Administrative decisions made by "government officials performing discretionary functions," such as Whitmore, are immunized from civil liability "insofar as their conduct does not violate clearly established statutory or constitutional rights of which a reasonable person would have known." Harlow, supra note 1, 457 U.S. at 818, 102 S.Ct. at 2738. The philosophical underpinning of the doctrine of qualified immunity is a desire to avoid "the substantial costs" imposed on government, and society, by "subjecting officials to the risks of trial." Harlow, 457 U.S. at 816, 102 S.Ct. at 2737. Chief among such burdens are the "distraction of officials from their governmental duties, inhibition of discretionary action, and deterrence of able people from public service." Id.; Mitchell v. Forsyth, 472 U.S. 511, 525-26, 105 S.Ct. 2806, 2814-16, 86 L.Ed.2d 411 (1985); Anderson v. Creighton, 483 U.S. 635, 638, 107 S.Ct. 3034, 3038, 97 L.Ed.2d 523 (1987).
To avoid imposing needless discovery costs upon government officials, the determination of qualified immunity must be made at an early stage in the litigation. Harlow, 457 U.S. at 816-18, 102 S.Ct. at 2737-38; Mitchell, 472 U.S. at 526, 105 S.Ct. at 2815-16. As the Supreme Court noted recently, an early ruling on qualified immunity is essential to protect government officials from the burden of needless litigation:
Decision of this purely legal question permits courts expeditiously to weed out suits which fail the test without requiring a defendant who rightly claims qualified immunity to engage in expensive and time consuming preparation to defend the suit on its merits. One of the purposes of immunity, absolute or qualified, is to spare a defendant not only unwarranted liability, but unwarranted demands customarily imposed upon those defending a long drawn out lawsuit.
Siegert, supra note 1, 500 U.S. at 232, 111 S.Ct. at 1793.

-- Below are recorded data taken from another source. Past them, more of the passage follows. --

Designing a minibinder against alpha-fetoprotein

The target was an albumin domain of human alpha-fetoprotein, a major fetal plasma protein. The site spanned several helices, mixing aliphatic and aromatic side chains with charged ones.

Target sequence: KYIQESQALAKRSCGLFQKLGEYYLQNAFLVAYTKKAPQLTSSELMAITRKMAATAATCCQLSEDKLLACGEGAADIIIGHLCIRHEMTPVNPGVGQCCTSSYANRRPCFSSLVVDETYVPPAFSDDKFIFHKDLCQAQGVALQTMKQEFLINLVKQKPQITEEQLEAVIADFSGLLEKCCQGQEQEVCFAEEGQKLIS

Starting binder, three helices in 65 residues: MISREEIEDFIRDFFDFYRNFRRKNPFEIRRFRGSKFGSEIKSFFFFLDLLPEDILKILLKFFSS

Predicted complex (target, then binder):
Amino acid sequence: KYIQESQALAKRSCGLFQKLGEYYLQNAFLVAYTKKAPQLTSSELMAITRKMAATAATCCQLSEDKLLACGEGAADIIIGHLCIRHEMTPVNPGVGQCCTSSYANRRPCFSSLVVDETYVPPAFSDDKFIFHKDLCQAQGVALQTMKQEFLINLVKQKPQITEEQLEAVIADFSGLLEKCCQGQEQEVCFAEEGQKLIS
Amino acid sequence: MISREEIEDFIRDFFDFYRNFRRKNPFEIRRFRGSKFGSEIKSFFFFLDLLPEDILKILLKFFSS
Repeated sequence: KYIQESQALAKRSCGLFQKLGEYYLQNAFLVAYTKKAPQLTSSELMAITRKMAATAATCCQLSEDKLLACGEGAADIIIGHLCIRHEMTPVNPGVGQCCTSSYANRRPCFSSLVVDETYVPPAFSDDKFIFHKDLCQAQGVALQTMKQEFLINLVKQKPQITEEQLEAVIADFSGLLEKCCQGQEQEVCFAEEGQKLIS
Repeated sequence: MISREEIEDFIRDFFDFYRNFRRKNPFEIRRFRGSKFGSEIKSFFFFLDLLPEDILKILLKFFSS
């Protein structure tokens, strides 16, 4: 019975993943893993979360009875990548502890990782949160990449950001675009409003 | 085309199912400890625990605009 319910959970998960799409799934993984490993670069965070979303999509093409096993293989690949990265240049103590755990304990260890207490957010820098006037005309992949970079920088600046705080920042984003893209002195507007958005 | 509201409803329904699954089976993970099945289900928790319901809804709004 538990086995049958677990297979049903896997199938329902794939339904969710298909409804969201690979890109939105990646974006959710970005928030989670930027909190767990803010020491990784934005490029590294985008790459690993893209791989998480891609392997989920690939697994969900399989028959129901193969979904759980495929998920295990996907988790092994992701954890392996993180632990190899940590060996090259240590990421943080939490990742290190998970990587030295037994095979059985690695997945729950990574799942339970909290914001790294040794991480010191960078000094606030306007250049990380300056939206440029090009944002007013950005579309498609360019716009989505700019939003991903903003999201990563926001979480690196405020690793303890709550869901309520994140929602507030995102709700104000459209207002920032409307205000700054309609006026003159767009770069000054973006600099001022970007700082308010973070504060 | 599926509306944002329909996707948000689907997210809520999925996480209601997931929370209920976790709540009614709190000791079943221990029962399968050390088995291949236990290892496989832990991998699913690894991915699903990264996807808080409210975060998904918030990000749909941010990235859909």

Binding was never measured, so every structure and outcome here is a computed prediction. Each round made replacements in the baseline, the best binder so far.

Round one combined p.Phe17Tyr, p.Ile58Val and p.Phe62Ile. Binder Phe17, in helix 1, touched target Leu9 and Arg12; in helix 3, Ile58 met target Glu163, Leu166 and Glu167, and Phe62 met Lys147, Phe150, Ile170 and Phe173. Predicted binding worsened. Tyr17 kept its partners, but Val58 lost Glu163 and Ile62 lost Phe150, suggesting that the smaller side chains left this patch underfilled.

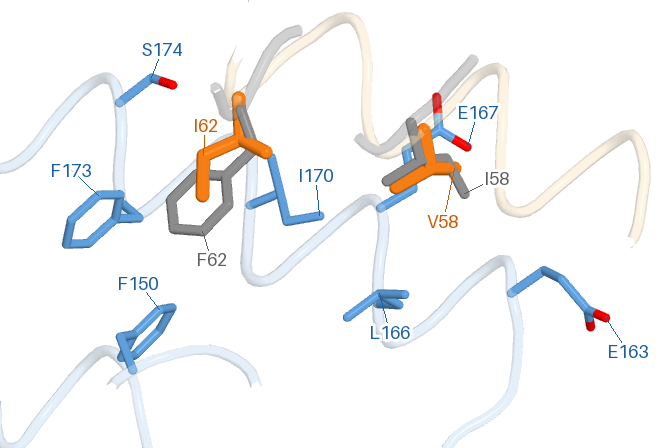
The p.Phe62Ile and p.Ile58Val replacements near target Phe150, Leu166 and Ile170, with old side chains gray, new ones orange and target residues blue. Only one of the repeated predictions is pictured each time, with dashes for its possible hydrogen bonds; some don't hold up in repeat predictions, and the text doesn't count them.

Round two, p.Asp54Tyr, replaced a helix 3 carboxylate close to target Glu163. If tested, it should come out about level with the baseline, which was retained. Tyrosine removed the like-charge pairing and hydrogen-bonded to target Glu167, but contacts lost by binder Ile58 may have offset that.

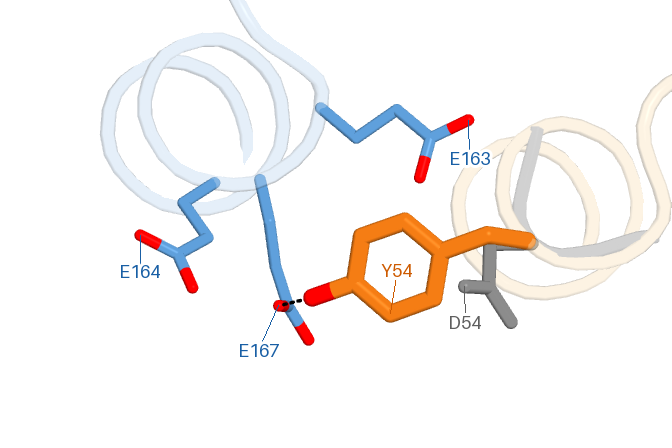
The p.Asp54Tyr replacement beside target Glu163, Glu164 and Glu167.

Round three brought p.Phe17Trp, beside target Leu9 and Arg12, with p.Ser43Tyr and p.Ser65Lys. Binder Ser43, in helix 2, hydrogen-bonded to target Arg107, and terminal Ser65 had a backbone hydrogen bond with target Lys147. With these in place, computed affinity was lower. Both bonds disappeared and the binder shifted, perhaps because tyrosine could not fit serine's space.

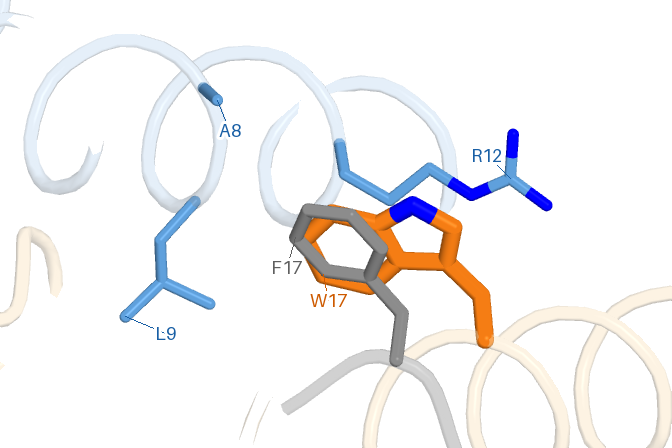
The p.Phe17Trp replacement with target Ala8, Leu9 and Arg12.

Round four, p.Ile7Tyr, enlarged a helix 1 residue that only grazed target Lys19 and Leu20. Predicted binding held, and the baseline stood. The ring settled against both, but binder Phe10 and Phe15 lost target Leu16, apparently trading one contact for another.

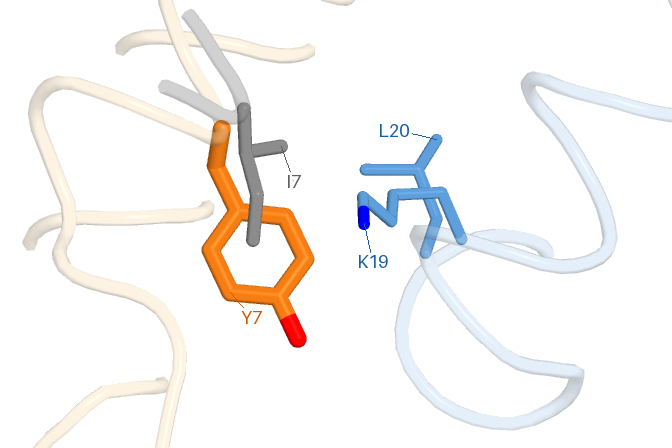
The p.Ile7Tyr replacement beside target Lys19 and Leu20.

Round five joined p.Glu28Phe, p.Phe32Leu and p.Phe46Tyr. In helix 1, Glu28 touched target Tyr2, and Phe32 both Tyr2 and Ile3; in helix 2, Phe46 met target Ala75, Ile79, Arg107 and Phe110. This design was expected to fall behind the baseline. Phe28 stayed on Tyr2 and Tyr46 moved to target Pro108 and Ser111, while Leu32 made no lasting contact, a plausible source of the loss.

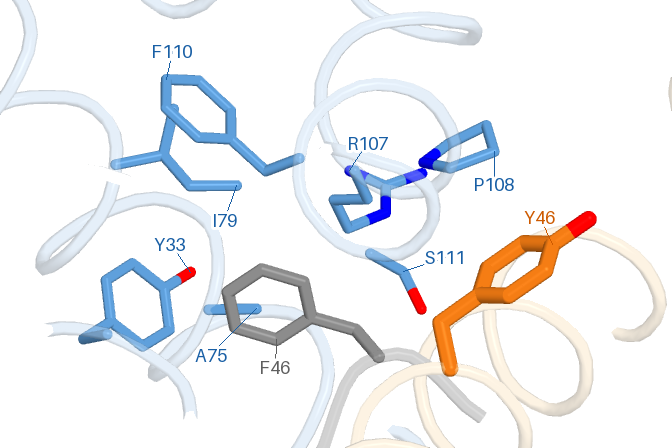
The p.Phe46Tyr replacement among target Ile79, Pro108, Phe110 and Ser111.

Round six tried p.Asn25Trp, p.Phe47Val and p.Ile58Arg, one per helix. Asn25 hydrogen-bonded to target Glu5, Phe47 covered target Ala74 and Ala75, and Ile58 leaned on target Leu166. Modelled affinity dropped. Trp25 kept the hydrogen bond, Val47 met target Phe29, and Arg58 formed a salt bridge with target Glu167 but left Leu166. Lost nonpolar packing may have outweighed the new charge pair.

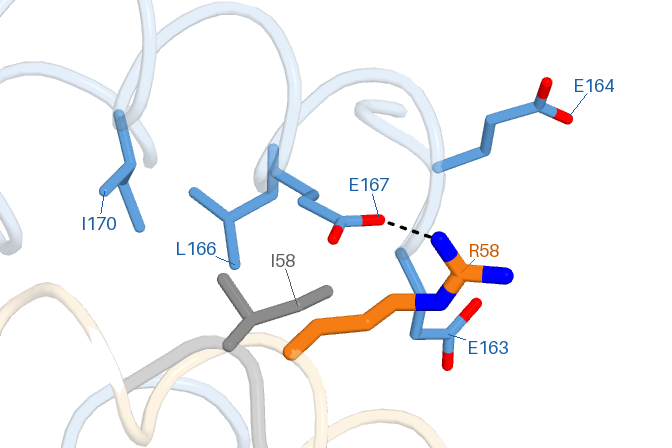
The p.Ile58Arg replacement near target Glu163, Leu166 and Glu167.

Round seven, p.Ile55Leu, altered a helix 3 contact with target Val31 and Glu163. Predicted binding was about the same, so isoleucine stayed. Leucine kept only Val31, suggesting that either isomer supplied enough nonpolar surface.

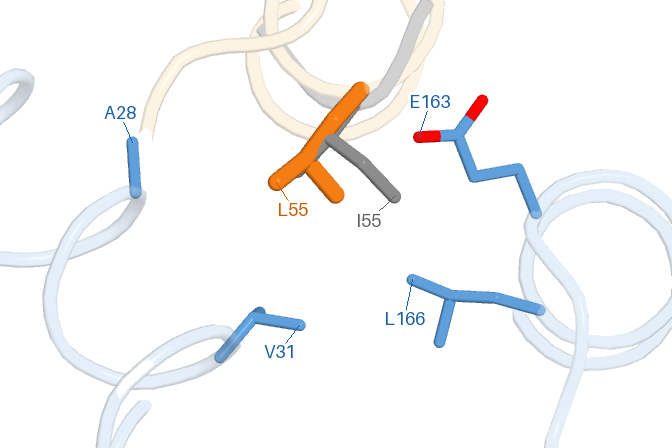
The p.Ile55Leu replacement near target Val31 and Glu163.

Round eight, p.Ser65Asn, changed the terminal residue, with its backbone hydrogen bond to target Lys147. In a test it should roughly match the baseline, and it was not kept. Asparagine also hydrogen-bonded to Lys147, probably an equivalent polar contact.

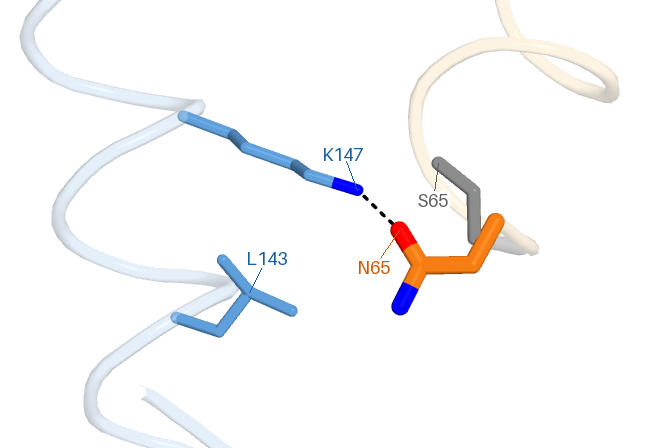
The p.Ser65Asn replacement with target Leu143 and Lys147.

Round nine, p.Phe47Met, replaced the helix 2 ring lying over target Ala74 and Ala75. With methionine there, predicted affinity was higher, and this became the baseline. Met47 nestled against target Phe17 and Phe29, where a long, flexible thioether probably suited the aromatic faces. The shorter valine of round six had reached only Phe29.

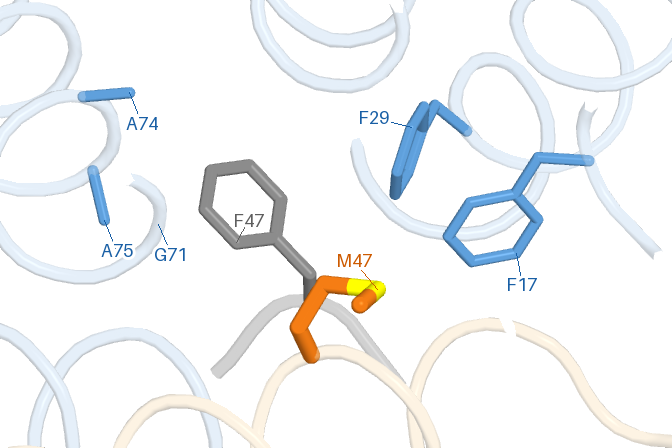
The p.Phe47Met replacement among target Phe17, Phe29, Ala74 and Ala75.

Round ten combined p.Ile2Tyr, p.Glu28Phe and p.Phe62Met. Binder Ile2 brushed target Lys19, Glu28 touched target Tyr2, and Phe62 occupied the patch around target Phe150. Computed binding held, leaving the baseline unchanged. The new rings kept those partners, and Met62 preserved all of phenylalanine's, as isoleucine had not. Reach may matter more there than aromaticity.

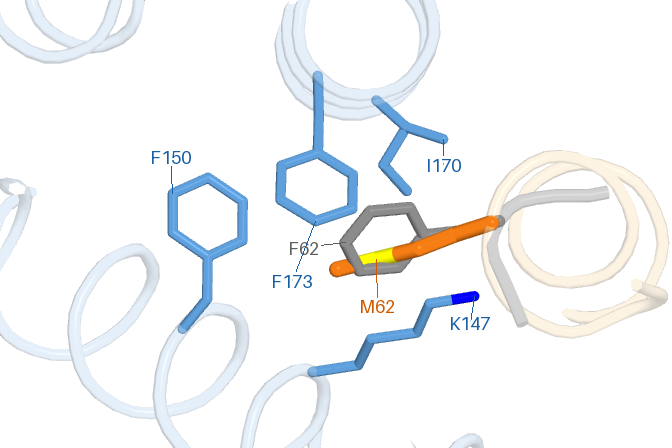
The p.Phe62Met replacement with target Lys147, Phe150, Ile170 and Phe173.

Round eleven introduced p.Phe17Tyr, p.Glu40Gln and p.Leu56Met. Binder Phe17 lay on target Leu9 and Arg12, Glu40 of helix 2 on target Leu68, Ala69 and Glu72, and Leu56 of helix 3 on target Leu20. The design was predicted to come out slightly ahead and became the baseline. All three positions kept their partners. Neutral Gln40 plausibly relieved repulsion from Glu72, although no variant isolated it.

While Harlow and its progeny unquestionably implore district courts to address claims of qualified immunity promptly, courts must also be careful not to make such rulings so hastily that our liberal pleading standards are jeopardized. As we noted in Dominque v. Telb, 831 F.2d 673, 676 (6th Cir.1987), qualified immunity is an affirmative defense, and the "civil rights plaintiff is not bound as a matter of law to anticipate such a defense in his pleading." Thus, when an official asserts qualified immunity as a defense to a civil rights suit, and when the plaintiff's complaint fails to allege the violation of a clearly established right, the plaintiff should be offered "an opportunity to come forward with ... additional facts or allegations" before the case can be dismissed. Id. In this case, Vaughn was given an opportunity to supplement the factual allegations in his complaint when he responded in writing to Whitmore's motion to dismiss. At oral argument on appeal, Vaughn confirmed that he had been given ample opportunity to allege all of the available facts which support his claim.

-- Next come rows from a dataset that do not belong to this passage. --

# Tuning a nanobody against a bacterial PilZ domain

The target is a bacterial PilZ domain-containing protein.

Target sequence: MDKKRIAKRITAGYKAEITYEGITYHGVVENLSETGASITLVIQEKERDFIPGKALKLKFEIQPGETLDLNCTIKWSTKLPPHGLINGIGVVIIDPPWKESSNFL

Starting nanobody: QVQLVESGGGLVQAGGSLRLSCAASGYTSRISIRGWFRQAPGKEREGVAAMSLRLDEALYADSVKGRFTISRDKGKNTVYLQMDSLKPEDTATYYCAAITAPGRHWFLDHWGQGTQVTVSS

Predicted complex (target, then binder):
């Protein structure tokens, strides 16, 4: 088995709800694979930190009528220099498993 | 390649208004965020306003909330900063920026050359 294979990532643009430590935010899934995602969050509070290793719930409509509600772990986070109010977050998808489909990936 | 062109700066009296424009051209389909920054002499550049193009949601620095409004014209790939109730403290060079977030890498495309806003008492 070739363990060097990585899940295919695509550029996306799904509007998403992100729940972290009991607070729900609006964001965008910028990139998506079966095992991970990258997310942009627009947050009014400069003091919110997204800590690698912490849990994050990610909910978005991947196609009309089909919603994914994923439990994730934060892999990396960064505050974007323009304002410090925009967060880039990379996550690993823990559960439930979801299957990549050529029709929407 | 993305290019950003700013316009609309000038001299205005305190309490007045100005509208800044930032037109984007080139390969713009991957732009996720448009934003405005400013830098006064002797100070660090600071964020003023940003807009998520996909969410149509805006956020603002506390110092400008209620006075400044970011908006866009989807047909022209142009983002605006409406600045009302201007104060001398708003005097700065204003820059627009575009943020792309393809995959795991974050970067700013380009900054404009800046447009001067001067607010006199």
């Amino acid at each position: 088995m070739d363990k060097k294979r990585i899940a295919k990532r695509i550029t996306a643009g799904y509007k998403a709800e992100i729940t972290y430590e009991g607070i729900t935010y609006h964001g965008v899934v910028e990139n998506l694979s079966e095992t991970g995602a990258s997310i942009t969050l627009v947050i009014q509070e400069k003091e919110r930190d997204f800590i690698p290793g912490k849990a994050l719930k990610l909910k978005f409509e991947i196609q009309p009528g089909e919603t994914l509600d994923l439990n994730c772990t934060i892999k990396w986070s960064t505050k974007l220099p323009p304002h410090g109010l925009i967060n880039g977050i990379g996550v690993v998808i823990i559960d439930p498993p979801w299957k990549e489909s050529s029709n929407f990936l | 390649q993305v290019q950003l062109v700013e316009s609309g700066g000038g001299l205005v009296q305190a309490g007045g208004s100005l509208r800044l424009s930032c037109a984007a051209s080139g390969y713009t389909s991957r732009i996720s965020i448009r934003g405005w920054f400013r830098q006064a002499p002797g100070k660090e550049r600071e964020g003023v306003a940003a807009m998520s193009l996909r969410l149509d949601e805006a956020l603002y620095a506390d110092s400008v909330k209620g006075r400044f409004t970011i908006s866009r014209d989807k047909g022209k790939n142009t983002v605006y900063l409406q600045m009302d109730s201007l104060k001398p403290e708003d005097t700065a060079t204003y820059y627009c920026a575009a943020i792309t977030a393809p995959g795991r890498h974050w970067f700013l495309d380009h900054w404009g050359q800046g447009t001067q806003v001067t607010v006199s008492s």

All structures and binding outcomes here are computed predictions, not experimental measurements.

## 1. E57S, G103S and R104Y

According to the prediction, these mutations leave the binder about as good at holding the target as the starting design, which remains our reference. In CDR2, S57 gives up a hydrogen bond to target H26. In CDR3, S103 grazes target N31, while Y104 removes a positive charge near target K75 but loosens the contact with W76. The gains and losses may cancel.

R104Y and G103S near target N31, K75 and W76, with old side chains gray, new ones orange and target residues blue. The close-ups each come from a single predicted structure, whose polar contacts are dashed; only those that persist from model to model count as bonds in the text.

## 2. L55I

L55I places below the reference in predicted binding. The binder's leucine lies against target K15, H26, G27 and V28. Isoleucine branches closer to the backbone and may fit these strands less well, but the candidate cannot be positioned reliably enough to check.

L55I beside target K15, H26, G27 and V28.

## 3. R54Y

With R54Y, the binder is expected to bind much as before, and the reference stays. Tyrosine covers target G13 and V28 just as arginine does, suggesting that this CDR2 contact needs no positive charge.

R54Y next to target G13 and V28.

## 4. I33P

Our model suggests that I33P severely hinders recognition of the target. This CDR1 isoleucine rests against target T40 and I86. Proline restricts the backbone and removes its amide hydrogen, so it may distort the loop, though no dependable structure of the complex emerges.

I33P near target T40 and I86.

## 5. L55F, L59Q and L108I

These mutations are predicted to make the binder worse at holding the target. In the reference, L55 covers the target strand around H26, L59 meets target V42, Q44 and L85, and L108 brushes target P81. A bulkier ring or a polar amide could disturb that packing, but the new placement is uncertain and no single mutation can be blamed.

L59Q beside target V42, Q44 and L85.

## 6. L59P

In Vaughn's complaint, he levels serious allegations of discrimination against the SBA as an institution and against several officials within the SBA. Vaughn insists that his first application to the 8(a) program was denied in July of 1987 solely because the SBA prefers minority applicants over handicapped whites. In support of this contention, Vaughn points to the OCRC's preliminary report, which suggested that the agency may have improperly disqualified white applicants from eligibility for the 8(a) program.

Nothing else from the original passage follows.